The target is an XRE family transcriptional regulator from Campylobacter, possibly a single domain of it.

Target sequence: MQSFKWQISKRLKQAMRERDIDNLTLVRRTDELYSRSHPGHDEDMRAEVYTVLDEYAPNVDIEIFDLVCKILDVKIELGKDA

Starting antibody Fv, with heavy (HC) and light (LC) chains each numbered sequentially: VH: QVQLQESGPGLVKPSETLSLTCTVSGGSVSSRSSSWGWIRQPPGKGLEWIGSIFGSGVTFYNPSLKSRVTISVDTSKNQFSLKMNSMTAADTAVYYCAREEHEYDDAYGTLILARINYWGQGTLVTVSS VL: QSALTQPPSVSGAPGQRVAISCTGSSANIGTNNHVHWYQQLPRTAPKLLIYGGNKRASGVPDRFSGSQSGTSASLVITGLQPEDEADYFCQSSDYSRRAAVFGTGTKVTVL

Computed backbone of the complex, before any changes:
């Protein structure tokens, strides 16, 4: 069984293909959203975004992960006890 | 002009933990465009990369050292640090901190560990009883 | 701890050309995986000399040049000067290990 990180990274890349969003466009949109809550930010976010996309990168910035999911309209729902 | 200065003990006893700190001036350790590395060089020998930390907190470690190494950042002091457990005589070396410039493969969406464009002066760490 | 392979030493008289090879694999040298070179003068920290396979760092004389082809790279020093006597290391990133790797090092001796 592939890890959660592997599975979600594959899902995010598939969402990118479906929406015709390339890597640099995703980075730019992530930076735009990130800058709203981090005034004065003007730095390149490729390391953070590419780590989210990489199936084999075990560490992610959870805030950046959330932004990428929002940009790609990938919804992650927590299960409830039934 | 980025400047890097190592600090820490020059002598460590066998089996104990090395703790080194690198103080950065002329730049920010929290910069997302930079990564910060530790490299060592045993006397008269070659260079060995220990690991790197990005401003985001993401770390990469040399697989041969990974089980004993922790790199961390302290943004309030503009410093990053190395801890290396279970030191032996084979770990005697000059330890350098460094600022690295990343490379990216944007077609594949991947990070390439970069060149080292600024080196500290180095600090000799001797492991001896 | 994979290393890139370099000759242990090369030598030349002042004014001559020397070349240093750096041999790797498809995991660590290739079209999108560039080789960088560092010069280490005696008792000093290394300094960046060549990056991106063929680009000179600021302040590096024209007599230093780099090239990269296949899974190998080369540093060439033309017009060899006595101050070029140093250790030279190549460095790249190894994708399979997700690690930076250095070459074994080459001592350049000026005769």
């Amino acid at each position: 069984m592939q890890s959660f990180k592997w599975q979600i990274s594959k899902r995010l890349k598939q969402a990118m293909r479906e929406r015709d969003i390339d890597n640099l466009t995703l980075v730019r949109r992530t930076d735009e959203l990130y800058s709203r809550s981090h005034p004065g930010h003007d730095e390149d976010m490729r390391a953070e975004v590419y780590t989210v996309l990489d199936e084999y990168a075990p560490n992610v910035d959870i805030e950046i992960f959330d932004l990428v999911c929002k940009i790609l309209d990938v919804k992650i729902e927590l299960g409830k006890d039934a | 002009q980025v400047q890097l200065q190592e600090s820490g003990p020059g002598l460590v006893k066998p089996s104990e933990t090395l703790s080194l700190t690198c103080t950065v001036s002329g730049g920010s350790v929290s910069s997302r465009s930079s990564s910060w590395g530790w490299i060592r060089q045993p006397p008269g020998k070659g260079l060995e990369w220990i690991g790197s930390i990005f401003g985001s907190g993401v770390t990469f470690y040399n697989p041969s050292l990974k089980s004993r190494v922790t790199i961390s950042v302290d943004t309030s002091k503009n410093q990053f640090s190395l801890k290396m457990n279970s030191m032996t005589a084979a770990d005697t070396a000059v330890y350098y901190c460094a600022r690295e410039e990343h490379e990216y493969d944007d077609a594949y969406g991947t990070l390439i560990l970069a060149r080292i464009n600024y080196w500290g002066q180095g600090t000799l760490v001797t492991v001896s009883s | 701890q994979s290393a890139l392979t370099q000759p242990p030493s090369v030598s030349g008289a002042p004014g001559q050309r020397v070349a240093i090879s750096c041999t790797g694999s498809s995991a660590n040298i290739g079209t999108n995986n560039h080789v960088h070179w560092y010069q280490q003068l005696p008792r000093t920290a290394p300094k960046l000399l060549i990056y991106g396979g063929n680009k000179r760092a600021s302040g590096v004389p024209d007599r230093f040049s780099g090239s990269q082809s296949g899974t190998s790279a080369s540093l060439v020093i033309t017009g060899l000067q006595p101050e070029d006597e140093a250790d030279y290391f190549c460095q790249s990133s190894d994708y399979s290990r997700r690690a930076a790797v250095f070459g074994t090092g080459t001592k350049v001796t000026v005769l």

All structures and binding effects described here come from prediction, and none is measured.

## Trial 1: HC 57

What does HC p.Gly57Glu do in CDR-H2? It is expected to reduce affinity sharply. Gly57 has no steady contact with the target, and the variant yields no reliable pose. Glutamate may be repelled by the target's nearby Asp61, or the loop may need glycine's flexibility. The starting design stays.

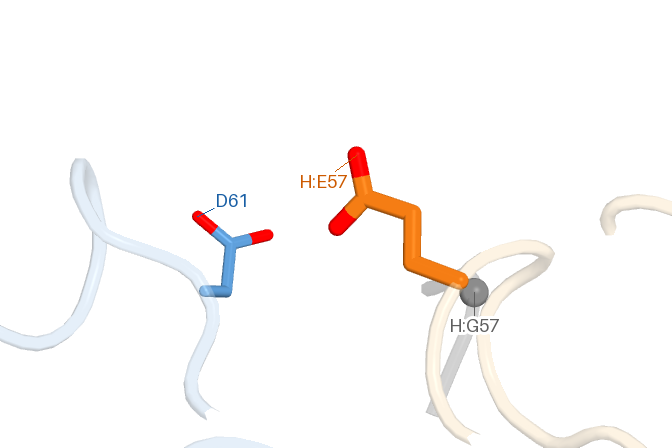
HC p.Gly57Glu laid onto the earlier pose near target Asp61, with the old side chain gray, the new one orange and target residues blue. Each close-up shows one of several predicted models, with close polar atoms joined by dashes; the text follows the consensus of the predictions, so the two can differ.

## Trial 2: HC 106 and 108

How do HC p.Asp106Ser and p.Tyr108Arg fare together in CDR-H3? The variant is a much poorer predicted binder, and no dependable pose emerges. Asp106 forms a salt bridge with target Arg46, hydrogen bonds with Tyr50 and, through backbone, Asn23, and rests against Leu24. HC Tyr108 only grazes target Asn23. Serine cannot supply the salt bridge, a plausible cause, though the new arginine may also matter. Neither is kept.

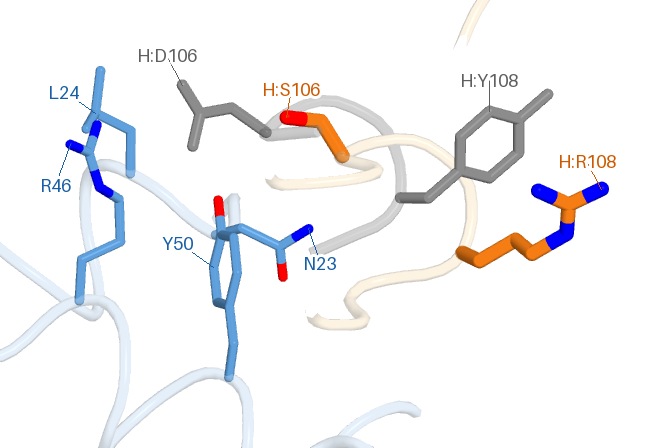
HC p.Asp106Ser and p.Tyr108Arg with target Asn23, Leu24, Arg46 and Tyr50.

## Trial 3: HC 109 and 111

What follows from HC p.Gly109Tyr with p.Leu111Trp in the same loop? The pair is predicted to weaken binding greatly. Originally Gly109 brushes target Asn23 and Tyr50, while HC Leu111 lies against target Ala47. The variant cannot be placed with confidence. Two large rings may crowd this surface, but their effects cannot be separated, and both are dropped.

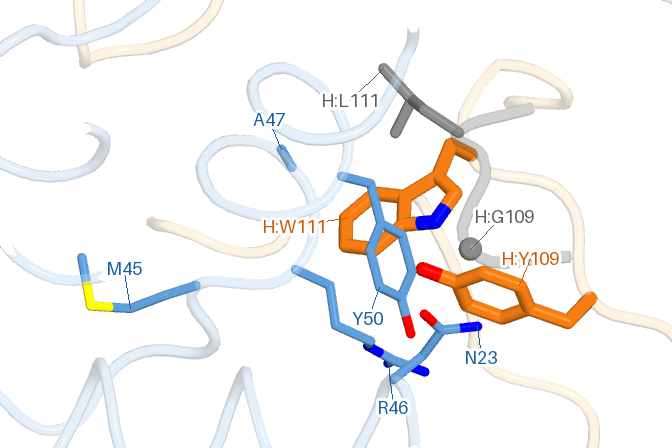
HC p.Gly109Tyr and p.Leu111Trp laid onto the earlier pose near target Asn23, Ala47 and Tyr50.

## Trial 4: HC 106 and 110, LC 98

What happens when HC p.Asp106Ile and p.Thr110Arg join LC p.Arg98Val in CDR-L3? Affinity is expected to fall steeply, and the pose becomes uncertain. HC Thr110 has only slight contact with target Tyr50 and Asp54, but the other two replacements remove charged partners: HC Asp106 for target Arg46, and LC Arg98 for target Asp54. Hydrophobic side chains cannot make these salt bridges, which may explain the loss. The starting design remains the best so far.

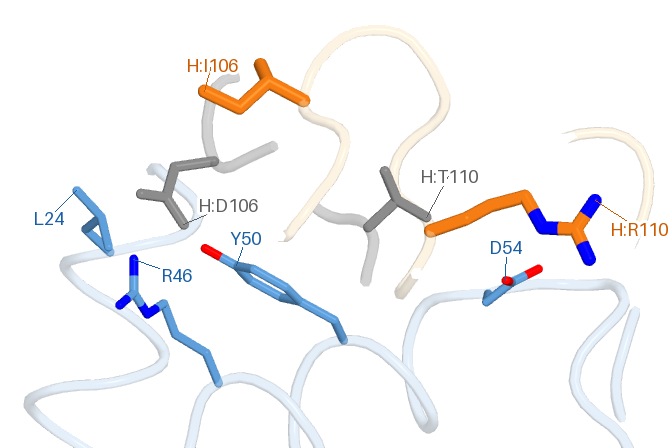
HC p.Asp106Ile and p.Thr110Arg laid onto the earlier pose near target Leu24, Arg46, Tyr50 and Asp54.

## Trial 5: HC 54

=-=-=

#### EXERCISE DESCRIPTION:
Repeat the entries above verbatim, but only from the line that has "HC p.Gly57Glu laid" down to the line that has "## Trial 2: HC 106 and 108", inclusive.

#### SOLUTION TO THE PROBLEM:
HC p.Gly57Glu laid onto the earlier pose near target Asp61, with the old side chain gray, the new one orange and target residues blue. Each close-up shows one of several predicted models, with close polar atoms joined by dashes; the text follows the consensus of the predictions, so the two can differ.

## Trial 2: HC 106 and 108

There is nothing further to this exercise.